It makes me
to hear stories like yours. Some people just do not care about the consequences of their behavior. They leave a trail of emotional victims wherever they go. I believe they will be held accountable for their actions eventually, if not in this life.
Do not take ownership of everything that happened. You did not invite his abuse. No one ever asks for that. Yes, you decided to stay with him, which allowed it to continue and increase the damage but you are not the only person in the world to have done this.
It is easy for people to judge when they have not walked in your shoes. Sometimes it is difficult for people to understand and they become frustrated because they care but do not know what to do in order to "reach" you. Then there are those who measure your life and your choices according to their own standards and guidelines. But let's not forget those who genuinely want to help and we react to them with anger because we'd rather repress it than deal with it.

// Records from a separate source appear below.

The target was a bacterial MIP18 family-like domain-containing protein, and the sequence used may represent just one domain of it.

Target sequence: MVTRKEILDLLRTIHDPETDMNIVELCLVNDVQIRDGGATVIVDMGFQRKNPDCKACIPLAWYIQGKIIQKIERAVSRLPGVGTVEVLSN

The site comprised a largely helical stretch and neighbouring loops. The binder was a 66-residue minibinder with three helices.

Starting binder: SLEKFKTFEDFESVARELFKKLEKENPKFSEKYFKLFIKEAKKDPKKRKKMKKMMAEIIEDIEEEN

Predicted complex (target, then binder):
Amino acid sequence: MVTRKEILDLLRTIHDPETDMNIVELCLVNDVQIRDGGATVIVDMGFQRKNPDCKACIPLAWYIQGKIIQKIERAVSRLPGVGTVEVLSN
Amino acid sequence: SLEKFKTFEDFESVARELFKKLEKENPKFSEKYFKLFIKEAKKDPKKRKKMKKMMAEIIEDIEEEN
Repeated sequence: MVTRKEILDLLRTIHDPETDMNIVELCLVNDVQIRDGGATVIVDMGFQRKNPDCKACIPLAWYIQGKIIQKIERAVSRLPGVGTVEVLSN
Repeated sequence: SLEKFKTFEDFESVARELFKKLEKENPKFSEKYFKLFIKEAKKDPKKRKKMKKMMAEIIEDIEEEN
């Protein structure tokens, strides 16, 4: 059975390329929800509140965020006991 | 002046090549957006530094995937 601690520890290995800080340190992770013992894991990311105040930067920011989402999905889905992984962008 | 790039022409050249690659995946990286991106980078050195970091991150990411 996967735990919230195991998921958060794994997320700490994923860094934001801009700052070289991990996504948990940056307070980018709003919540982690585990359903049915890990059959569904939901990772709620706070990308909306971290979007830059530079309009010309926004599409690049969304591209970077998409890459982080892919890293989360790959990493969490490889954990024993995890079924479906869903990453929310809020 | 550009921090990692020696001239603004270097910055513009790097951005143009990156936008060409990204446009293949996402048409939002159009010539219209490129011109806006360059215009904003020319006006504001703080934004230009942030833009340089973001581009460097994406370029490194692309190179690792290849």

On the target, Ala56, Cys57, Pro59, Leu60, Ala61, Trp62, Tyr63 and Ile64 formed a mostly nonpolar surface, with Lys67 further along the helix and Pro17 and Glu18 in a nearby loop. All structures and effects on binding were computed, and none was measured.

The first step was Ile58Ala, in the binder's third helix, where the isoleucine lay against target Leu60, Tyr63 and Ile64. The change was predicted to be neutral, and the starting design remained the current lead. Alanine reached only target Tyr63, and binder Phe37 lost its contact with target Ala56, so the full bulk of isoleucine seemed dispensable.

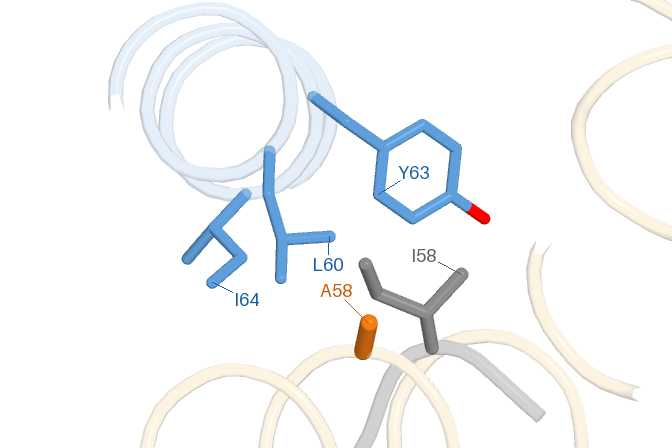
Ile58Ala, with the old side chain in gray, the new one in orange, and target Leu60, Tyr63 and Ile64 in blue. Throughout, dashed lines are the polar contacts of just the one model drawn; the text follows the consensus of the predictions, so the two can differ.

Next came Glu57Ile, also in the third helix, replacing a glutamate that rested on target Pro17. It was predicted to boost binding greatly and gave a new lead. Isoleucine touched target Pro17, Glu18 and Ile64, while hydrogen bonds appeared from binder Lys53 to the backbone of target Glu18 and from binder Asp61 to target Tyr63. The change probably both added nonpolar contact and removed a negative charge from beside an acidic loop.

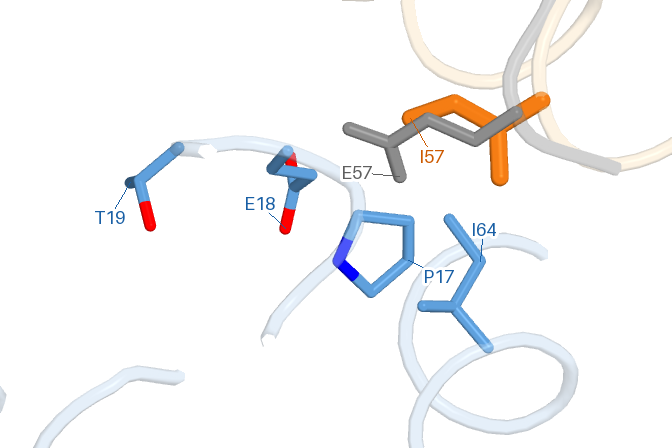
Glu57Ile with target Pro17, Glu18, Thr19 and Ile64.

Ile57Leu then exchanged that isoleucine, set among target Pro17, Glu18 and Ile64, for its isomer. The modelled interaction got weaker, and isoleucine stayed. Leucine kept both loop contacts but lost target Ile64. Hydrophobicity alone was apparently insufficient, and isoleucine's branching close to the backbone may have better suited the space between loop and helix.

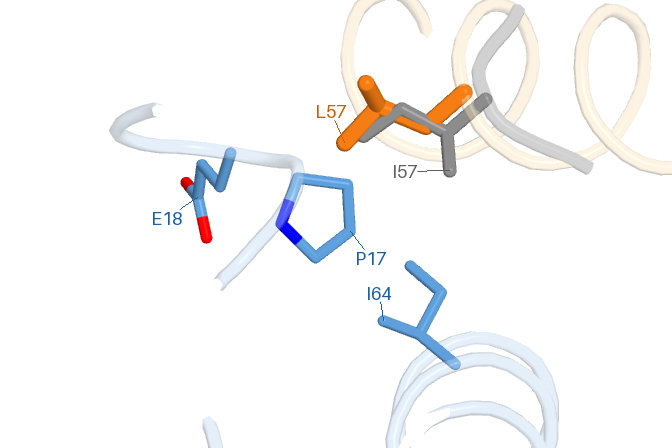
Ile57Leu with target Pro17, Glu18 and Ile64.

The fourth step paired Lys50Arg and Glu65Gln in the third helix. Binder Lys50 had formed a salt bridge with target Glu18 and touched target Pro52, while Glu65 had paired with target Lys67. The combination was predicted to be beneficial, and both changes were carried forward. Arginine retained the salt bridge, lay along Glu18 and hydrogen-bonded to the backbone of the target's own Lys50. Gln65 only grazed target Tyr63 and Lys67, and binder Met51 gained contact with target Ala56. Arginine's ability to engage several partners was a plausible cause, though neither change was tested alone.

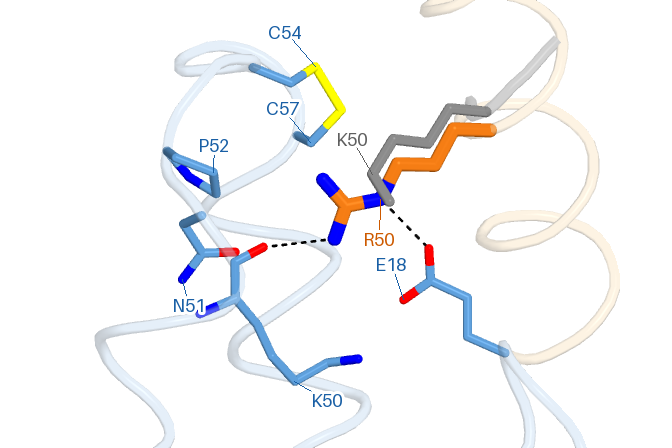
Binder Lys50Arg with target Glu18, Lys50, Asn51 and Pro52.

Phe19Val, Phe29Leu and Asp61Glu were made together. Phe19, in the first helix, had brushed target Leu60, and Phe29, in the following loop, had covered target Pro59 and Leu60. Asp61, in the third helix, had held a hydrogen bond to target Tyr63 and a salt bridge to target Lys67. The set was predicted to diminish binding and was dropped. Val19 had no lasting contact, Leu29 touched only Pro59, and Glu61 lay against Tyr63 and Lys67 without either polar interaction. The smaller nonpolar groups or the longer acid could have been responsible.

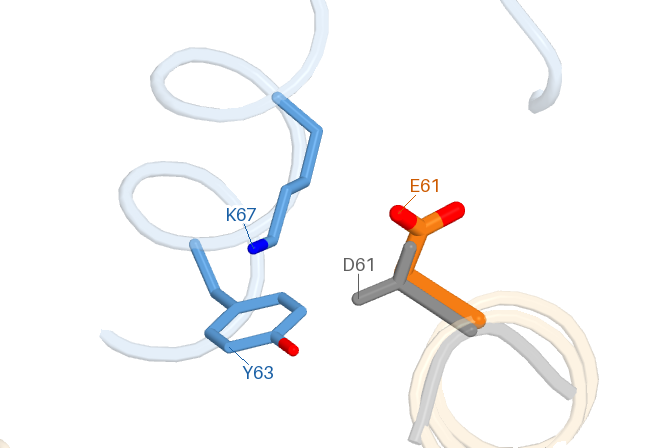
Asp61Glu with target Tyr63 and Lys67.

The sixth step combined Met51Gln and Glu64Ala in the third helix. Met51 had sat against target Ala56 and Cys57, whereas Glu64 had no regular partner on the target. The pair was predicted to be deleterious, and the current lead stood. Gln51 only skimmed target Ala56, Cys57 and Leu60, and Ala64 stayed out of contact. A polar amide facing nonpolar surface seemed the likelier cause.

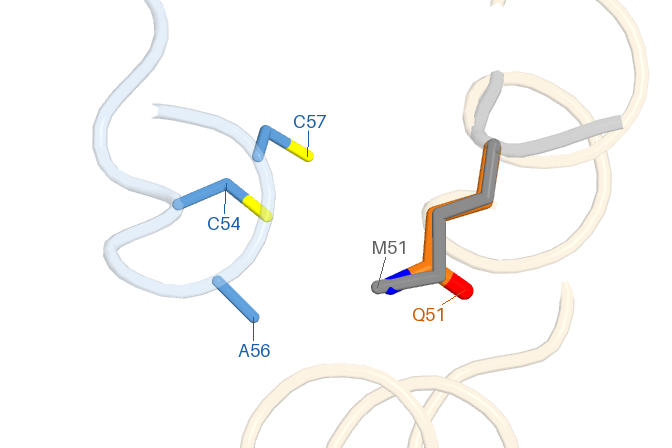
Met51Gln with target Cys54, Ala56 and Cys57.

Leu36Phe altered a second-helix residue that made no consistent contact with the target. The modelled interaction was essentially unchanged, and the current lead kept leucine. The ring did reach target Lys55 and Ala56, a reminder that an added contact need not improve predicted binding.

Because of his own issues, lack of control and lack of human sensitivity, you suffered as a consequence. Because of you making the decisions as only you knew how at the time, you are suffering the consequences. But you have removed yourself from the situation and although you are still paying the price, you are in a better place than where you were. You need to forgive yourself and move on. Who cares what other people think!

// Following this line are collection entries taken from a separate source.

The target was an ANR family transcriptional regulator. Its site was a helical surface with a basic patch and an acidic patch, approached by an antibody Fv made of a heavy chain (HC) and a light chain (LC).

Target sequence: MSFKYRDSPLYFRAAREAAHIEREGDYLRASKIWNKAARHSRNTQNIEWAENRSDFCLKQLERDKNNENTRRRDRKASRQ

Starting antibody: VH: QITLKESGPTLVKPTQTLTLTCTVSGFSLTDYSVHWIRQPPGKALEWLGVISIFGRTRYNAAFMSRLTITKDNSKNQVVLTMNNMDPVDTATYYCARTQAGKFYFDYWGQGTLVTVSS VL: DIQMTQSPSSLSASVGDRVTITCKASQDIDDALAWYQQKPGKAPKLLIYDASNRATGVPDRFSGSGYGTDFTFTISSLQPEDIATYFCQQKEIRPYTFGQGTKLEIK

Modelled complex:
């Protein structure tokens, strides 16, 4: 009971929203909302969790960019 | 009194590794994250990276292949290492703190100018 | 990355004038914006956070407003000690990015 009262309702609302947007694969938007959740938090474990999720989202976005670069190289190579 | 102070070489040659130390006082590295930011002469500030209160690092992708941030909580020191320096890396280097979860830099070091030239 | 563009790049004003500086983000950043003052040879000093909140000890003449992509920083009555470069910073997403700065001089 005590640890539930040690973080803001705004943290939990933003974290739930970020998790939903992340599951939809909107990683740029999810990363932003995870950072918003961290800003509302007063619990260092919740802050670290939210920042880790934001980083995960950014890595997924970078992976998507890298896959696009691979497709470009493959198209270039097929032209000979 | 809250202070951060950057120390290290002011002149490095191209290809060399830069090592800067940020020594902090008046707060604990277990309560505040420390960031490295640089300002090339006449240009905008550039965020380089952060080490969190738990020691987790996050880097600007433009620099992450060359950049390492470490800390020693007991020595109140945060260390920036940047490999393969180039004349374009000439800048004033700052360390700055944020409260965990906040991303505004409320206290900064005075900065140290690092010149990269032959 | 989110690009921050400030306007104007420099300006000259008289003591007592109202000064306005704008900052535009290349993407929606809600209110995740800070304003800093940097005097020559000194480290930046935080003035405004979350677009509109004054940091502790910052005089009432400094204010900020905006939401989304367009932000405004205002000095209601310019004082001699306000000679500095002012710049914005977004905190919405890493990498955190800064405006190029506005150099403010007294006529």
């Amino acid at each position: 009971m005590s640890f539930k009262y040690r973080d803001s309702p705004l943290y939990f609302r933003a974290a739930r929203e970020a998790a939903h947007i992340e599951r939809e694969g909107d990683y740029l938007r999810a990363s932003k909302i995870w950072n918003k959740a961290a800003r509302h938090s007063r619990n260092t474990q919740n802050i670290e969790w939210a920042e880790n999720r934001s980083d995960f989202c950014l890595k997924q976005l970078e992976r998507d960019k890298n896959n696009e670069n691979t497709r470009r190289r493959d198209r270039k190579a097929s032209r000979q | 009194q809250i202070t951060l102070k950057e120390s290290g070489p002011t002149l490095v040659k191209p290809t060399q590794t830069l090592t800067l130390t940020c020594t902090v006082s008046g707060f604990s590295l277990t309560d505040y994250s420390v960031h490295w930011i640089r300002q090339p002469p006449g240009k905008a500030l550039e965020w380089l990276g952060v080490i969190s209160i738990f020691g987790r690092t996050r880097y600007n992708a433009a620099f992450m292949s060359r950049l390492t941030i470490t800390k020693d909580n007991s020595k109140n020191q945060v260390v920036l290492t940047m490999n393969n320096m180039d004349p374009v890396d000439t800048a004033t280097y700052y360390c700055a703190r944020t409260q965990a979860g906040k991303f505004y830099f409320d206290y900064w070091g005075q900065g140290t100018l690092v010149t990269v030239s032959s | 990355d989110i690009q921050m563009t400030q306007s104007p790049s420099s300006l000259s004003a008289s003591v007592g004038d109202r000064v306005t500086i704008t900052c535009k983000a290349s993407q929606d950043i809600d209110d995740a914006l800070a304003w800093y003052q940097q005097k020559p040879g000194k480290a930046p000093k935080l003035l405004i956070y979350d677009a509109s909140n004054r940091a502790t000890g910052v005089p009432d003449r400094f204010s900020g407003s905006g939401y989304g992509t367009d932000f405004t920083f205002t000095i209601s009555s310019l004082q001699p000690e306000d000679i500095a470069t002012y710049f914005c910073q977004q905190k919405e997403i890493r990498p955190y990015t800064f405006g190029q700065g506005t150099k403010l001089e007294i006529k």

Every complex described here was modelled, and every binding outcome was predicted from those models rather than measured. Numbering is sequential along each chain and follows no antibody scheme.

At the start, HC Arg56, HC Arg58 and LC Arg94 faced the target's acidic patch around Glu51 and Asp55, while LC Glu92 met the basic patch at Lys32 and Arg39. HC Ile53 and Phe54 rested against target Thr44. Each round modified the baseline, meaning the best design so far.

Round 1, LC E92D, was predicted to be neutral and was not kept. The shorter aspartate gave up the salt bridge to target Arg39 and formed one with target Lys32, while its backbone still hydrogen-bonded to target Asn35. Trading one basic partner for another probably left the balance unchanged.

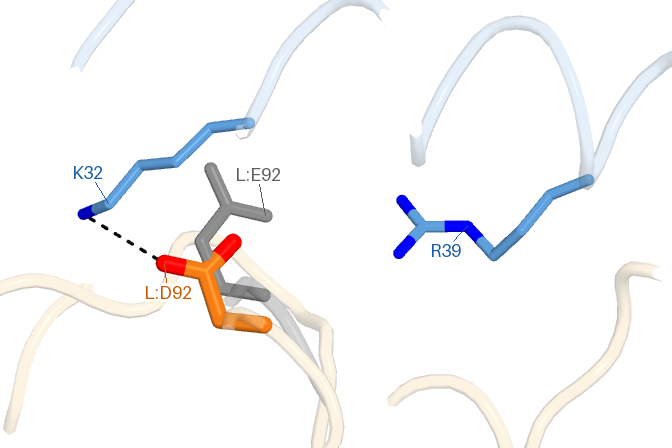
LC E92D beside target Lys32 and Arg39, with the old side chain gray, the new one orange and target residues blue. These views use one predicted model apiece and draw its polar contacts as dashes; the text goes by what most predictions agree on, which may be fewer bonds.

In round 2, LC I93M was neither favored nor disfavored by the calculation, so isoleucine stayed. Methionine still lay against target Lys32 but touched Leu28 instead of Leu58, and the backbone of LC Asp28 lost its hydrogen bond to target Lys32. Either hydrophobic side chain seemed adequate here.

You take these feelings with you wherever you go. Moving away,changing your number and not thinking about it does not heal you. There will always be something to remind you of the past. You have to face it head on and accept then let go of what happened.
In order to get rid of the resentment, we have to accept the things we cannot change, have the courage to change the things that we can change, and seek for wisdom to know the difference.
It is hard to let go of the past when the pain that you still feel today is living inside you. You need to process it and get it out or it will continue to eat you up inside. Have you had counseling to help you with this?